__Records for the exercise__:
=====
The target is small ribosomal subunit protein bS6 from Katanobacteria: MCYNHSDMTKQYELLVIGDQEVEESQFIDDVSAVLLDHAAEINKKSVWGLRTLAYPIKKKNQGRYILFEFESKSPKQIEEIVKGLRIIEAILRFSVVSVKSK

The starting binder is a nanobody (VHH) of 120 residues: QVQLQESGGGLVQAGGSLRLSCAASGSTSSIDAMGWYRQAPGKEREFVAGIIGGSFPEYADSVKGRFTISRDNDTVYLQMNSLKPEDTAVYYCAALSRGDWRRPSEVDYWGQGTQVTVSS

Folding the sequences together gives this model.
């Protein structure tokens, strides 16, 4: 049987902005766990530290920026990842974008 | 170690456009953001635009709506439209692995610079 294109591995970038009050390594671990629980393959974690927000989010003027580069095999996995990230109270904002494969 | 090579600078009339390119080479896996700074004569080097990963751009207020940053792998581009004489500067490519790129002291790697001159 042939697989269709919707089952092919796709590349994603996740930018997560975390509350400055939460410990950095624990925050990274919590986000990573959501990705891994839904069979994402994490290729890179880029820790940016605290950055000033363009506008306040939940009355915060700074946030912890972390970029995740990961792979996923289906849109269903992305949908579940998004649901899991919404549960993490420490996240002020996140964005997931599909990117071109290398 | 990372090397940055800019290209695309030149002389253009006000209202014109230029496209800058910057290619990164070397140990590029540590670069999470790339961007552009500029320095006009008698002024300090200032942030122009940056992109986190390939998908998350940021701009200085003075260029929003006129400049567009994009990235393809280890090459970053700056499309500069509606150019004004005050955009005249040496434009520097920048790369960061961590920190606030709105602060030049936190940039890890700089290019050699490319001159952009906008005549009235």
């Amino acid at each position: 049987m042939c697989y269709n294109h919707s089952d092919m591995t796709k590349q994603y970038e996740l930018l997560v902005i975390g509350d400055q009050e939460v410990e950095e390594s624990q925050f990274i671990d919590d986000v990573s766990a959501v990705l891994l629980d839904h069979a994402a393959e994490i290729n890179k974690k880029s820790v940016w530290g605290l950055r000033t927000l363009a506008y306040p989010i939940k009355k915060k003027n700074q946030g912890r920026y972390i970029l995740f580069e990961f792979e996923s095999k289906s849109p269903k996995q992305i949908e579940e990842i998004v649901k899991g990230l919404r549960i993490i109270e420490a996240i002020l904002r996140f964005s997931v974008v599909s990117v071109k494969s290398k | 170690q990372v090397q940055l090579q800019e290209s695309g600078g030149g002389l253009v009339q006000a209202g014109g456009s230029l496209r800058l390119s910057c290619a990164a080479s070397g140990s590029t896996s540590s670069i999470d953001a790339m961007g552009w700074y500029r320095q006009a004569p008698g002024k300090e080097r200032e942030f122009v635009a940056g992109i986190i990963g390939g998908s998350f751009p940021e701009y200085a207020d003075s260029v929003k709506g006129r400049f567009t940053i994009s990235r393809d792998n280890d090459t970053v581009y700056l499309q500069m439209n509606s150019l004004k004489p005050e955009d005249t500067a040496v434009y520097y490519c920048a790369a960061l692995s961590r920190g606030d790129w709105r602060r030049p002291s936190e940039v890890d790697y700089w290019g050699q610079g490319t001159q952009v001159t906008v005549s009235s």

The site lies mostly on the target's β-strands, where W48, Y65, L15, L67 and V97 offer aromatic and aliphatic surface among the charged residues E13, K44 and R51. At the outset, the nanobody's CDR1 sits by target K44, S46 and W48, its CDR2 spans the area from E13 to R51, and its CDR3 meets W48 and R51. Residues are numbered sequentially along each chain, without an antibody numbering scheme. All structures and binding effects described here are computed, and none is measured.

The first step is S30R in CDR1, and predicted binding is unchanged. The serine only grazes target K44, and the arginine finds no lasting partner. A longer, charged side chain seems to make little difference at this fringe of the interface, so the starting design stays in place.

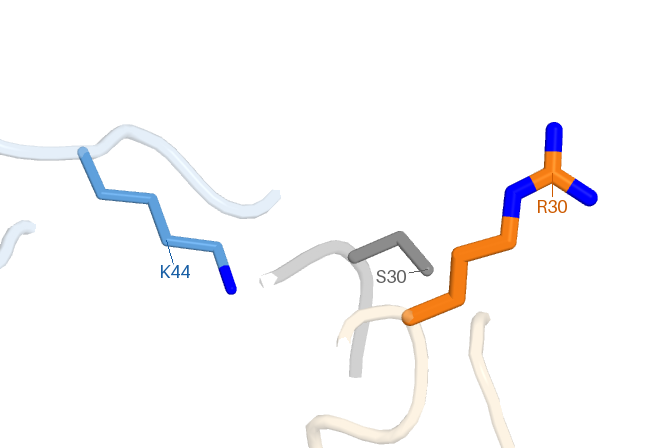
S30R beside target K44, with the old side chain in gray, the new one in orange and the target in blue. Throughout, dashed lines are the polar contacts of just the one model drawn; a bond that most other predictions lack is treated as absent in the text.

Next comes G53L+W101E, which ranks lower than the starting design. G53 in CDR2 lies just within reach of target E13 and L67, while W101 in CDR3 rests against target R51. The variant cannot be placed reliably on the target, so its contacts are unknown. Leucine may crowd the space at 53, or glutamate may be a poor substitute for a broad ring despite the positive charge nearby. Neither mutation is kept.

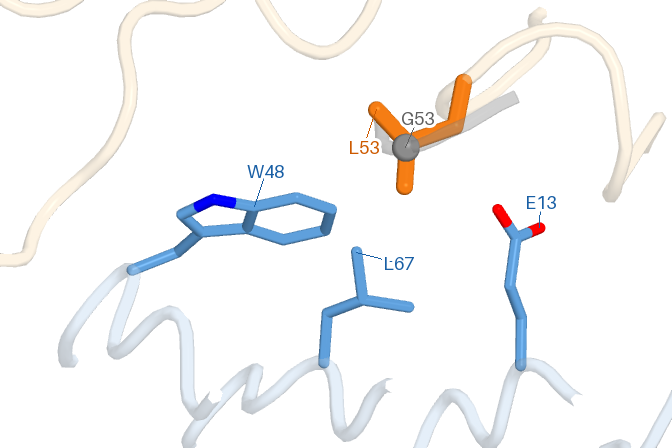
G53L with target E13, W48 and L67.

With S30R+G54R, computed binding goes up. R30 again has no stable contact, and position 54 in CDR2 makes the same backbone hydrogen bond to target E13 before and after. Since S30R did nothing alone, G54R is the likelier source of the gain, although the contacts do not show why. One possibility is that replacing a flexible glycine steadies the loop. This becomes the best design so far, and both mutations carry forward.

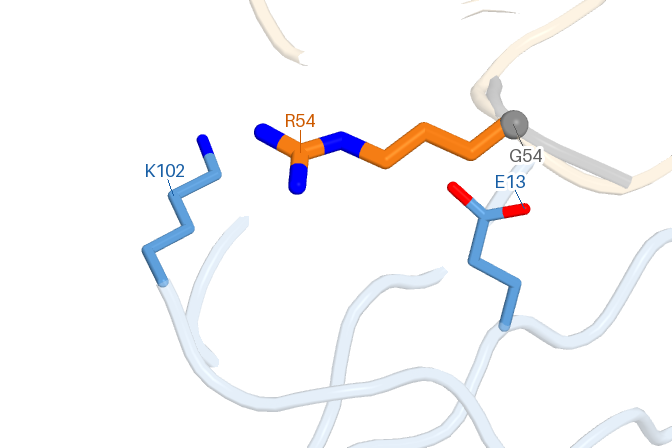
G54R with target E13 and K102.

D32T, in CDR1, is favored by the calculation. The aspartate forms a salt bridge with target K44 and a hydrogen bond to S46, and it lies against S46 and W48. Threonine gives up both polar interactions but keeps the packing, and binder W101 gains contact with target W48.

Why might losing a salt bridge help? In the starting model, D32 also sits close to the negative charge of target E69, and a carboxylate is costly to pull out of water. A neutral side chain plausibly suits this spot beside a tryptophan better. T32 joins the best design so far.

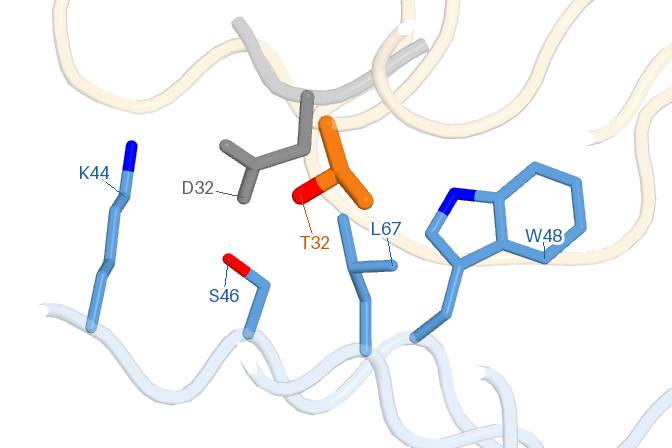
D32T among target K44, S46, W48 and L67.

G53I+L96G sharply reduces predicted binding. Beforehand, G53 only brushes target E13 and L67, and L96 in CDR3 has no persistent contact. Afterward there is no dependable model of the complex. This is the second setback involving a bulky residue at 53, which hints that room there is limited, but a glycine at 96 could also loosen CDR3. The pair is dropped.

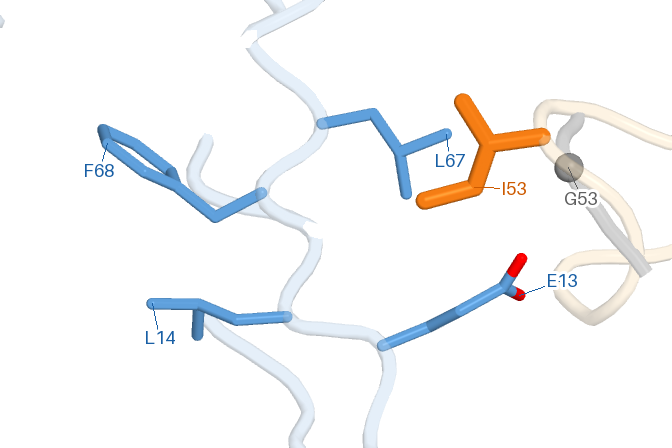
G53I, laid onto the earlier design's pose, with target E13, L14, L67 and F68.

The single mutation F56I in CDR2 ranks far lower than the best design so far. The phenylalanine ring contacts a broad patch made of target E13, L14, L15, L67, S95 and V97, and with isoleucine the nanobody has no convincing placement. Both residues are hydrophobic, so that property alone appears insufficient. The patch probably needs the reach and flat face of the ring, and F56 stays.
=====
__Task objective__: From the records above, report the count of lines containing "binder" and nothing more.

__Task answer__: 2